Work request
Each line below needs to be returned exactly. Skip any picture.

++++

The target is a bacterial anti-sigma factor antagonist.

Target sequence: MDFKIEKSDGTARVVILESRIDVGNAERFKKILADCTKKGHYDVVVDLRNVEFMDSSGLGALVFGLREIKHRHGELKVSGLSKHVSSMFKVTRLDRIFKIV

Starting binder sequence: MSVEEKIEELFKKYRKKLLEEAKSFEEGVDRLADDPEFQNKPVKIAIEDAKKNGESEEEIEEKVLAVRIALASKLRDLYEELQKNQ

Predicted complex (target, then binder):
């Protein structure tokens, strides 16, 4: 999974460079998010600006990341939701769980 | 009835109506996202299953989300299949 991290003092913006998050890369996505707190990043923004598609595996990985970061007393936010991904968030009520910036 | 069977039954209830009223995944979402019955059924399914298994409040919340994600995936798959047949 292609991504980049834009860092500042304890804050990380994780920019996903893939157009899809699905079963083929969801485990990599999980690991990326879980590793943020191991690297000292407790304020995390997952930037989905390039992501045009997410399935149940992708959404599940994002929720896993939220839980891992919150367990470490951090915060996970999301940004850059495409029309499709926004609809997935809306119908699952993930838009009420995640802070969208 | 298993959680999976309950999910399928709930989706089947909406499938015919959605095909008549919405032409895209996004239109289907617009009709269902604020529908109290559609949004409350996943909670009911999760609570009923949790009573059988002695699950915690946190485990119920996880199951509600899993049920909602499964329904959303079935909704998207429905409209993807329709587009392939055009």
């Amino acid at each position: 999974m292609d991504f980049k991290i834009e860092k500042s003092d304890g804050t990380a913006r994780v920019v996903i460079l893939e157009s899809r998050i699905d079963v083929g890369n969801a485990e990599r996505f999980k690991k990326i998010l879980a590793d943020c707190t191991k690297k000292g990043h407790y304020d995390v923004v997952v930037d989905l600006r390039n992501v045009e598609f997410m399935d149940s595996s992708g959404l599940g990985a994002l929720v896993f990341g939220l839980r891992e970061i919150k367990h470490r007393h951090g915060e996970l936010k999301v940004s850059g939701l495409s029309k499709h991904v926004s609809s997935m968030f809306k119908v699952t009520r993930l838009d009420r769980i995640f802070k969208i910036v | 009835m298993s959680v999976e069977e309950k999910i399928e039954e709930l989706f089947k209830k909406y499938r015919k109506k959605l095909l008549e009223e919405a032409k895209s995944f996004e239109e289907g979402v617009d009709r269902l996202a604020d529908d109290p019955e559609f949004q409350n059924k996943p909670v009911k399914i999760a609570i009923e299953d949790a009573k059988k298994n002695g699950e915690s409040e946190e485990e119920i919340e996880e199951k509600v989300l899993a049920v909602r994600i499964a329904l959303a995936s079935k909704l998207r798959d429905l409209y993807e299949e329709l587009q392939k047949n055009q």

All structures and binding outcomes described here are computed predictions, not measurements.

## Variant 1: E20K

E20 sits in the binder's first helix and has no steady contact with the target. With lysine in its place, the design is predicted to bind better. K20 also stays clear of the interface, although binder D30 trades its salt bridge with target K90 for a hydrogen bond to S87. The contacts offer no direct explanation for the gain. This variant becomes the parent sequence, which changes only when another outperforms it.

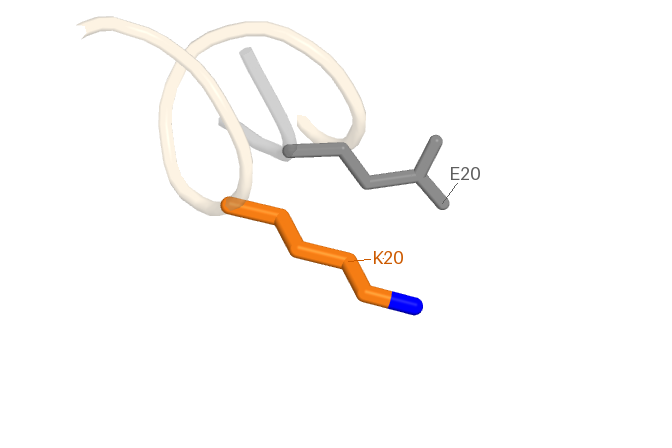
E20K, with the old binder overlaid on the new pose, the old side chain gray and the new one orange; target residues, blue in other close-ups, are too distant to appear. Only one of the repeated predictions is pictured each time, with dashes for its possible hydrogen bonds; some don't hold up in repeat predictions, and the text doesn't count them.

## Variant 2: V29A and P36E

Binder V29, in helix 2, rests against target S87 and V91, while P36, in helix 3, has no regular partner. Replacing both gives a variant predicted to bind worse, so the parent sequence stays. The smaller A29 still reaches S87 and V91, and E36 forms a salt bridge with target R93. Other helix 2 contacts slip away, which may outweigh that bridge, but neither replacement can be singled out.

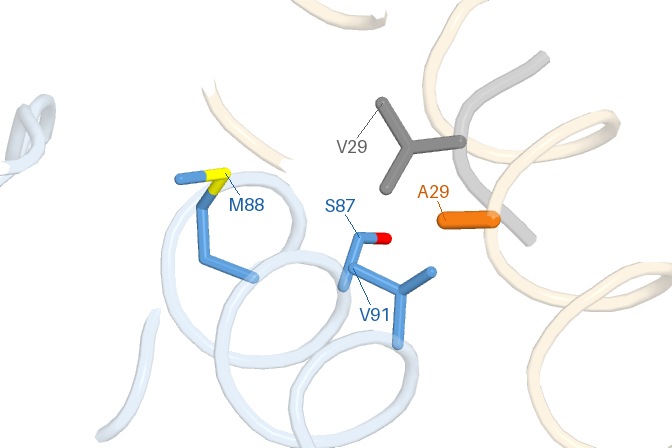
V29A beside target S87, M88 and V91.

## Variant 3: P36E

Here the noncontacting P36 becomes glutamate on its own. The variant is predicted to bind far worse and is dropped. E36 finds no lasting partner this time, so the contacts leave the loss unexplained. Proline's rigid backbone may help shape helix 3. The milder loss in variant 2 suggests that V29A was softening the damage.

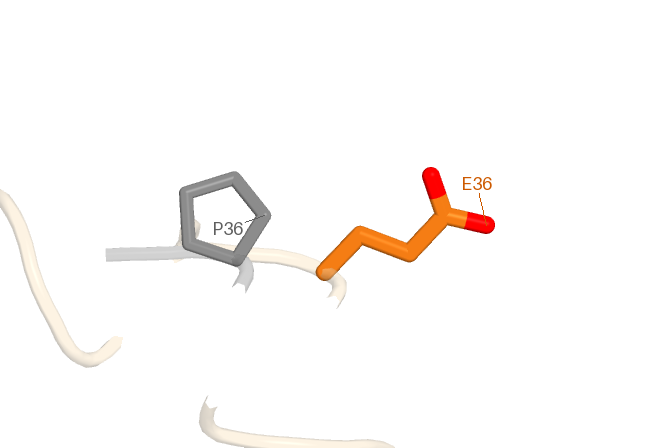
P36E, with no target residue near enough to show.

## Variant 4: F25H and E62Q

++++

Response
The target is a bacterial anti-sigma factor antagonist.

Target sequence: MDFKIEKSDGTARVVILESRIDVGNAERFKKILADCTKKGHYDVVVDLRNVEFMDSSGLGALVFGLREIKHRHGELKVSGLSKHVSSMFKVTRLDRIFKIV

Starting binder sequence: MSVEEKIEELFKKYRKKLLEEAKSFEEGVDRLADDPEFQNKPVKIAIEDAKKNGESEEEIEEKVLAVRIALASKLRDLYEELQKNQ

Predicted complex (target, then binder):
């Protein structure tokens, strides 16, 4: 999974460079998010600006990341939701769980 | 009835109506996202299953989300299949 991290003092913006998050890369996505707190990043923004598609595996990985970061007393936010991904968030009520910036 | 069977039954209830009223995944979402019955059924399914298994409040919340994600995936798959047949 292609991504980049834009860092500042304890804050990380994780920019996903893939157009899809699905079963083929969801485990990599999980690991990326879980590793943020191991690297000292407790304020995390997952930037989905390039992501045009997410399935149940992708959404599940994002929720896993939220839980891992919150367990470490951090915060996970999301940004850059495409029309499709926004609809997935809306119908699952993930838009009420995640802070969208 | 298993959680999976309950999910399928709930989706089947909406499938015919959605095909008549919405032409895209996004239109289907617009009709269902604020529908109290559609949004409350996943909670009911999760609570009923949790009573059988002695699950915690946190485990119920996880199951509600899993049920909602499964329904959303079935909704998207429905409209993807329709587009392939055009």
């Amino acid at each position: 999974m292609d991504f980049k991290i834009e860092k500042s003092d304890g804050t990380a913006r994780v920019v996903i460079l893939e157009s899809r998050i699905d079963v083929g890369n969801a485990e990599r996505f999980k690991k990326i998010l879980a590793d943020c707190t191991k690297k000292g990043h407790y304020d995390v923004v997952v930037d989905l600006r390039n992501v045009e598609f997410m399935d149940s595996s992708g959404l599940g990985a994002l929720v896993f990341g939220l839980r891992e970061i919150k367990h470490r007393h951090g915060e996970l936010k999301v940004s850059g939701l495409s029309k499709h991904v926004s609809s997935m968030f809306k119908v699952t009520r993930l838009d009420r769980i995640f802070k969208i910036v | 009835m298993s959680v999976e069977e309950k999910i399928e039954e709930l989706f089947k209830k909406y499938r015919k109506k959605l095909l008549e009223e919405a032409k895209s995944f996004e239109e289907g979402v617009d009709r269902l996202a604020d529908d109290p019955e559609f949004q409350n059924k996943p909670v009911k399914i999760a609570i009923e299953d949790a009573k059988k298994n002695g699950e915690s409040e946190e485990e119920i919340e996880e199951k509600v989300l899993a049920v909602r994600i499964a329904l959303a995936s079935k909704l998207r798959d429905l409209y993807e299949e329709l587009q392939k047949n055009q």

All structures and binding outcomes described here are computed predictions, not measurements.

## Variant 1: E20K

E20 sits in the binder's first helix and has no steady contact with the target. With lysine in its place, the design is predicted to bind better. K20 also stays clear of the interface, although binder D30 trades its salt bridge with target K90 for a hydrogen bond to S87. The contacts offer no direct explanation for the gain. This variant becomes the parent sequence, which changes only when another outperforms it.

E20K, with the old binder overlaid on the new pose, the old side chain gray and the new one orange; target residues, blue in other close-ups, are too distant to appear. Only one of the repeated predictions is pictured each time, with dashes for its possible hydrogen bonds; some don't hold up in repeat predictions, and the text doesn't count them.

## Variant 2: V29A and P36E

Binder V29, in helix 2, rests against target S87 and V91, while P36, in helix 3, has no regular partner. Replacing both gives a variant predicted to bind worse, so the parent sequence stays. The smaller A29 still reaches S87 and V91, and E36 forms a salt bridge with target R93. Other helix 2 contacts slip away, which may outweigh that bridge, but neither replacement can be singled out.

V29A beside target S87, M88 and V91.

## Variant 3: P36E

Here the noncontacting P36 becomes glutamate on its own. The variant is predicted to bind far worse and is dropped. E36 finds no lasting partner this time, so the contacts leave the loss unexplained. Proline's rigid backbone may help shape helix 3. The milder loss in variant 2 suggests that V29A was softening the damage.

P36E, with no target residue near enough to show.

## Variant 4: F25H and E62Q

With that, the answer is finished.